---------- Supplied entries

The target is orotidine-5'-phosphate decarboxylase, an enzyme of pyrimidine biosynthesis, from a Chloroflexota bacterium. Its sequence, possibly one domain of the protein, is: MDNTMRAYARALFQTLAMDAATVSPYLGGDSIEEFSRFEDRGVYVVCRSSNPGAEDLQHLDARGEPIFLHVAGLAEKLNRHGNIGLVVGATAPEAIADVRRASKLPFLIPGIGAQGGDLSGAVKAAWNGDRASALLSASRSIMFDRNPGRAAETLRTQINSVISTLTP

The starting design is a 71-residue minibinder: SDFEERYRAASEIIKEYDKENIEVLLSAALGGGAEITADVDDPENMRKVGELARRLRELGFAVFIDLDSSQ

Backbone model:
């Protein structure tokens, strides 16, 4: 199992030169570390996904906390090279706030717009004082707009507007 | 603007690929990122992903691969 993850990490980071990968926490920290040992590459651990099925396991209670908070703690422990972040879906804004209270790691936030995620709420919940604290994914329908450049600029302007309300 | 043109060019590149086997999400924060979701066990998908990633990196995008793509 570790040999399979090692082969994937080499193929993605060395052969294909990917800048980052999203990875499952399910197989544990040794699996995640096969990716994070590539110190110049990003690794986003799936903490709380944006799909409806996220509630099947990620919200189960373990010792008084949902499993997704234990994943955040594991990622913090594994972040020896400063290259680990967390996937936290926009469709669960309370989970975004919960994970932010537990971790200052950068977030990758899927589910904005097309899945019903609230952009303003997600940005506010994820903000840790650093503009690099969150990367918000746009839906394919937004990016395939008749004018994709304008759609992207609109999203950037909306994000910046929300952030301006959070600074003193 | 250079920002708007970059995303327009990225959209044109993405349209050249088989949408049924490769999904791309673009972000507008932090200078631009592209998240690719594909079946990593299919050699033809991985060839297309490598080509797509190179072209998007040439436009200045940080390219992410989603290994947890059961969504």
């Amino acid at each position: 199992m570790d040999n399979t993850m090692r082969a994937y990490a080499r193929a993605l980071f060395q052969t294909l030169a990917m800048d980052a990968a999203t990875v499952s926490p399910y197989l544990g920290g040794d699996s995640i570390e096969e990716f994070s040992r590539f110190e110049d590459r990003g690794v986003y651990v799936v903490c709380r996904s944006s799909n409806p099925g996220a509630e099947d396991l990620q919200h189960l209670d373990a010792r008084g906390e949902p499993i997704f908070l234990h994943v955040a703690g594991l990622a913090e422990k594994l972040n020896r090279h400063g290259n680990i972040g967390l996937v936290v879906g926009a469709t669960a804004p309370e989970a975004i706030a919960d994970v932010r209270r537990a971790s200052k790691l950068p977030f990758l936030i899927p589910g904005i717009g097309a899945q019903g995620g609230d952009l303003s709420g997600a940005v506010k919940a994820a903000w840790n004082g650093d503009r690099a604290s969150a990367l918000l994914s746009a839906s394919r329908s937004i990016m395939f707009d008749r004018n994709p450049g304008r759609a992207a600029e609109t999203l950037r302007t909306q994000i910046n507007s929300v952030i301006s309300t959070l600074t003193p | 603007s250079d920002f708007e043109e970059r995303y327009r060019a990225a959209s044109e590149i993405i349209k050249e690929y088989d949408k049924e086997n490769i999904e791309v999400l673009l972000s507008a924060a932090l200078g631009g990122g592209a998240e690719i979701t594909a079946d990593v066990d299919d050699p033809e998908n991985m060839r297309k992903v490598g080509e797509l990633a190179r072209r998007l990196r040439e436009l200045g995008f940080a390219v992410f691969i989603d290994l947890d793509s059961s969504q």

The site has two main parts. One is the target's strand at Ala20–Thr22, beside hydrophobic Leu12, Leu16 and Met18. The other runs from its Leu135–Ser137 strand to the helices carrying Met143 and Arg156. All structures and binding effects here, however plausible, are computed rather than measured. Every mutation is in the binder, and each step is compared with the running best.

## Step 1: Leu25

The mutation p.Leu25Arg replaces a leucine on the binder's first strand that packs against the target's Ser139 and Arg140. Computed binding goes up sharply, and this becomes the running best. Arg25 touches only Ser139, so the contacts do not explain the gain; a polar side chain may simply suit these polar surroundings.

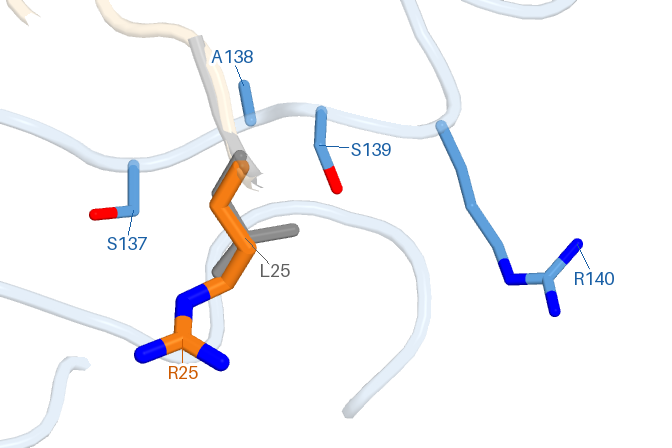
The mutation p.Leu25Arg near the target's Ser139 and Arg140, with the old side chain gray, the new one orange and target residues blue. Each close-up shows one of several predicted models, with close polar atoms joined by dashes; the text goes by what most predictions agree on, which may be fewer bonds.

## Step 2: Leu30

--------------------

## [Problem details]
Given the data above, transcribe exactly the lines from the one containing "The starting design" down to the one containing "structure tokens, strides", and no others.

## [Response for this exercise]
The starting design is a 71-residue minibinder: SDFEERYRAASEIIKEYDKENIEVLLSAALGGGAEITADVDDPENMRKVGELARRLRELGFAVFIDLDSSQ

Backbone model:
């Protein structure tokens, strides 16, 4: 199992030169570390996904906390090279706030717009004082707009507007 | 603007690929990122992903691969 993850990490980071990968926490920290040992590459651990099925396991209670908070703690422990972040879906804004209270790691936030995620709420919940604290994914329908450049600029302007309300 | 043109060019590149086997999400924060979701066990998908990633990196995008793509 570790040999399979090692082969994937080499193929993605060395052969294909990917800048980052999203990875499952399910197989544990040794699996995640096969990716994070590539110190110049990003690794986003799936903490709380944006799909409806996220509630099947990620919200189960373990010792008084949902499993997704234990994943955040594991990622913090594994972040020896400063290259680990967390996937936290926009469709669960309370989970975004919960994970932010537990971790200052950068977030990758899927589910904005097309899945019903609230952009303003997600940005506010994820903000840790650093503009690099969150990367918000746009839906394919937004990016395939008749004018994709304008759609992207609109999203950037909306994000910046929300952030301006959070600074003193 | 250079920002708007970059995303327009990225959209044109993405349209050249088989949408049924490769999904791309673009972000507008932090200078631009592209998240690719594909079946990593299919050699033809991985060839297309490598080509797509190179072209998007040439436009200045940080390219992410989603290994947890059961969504």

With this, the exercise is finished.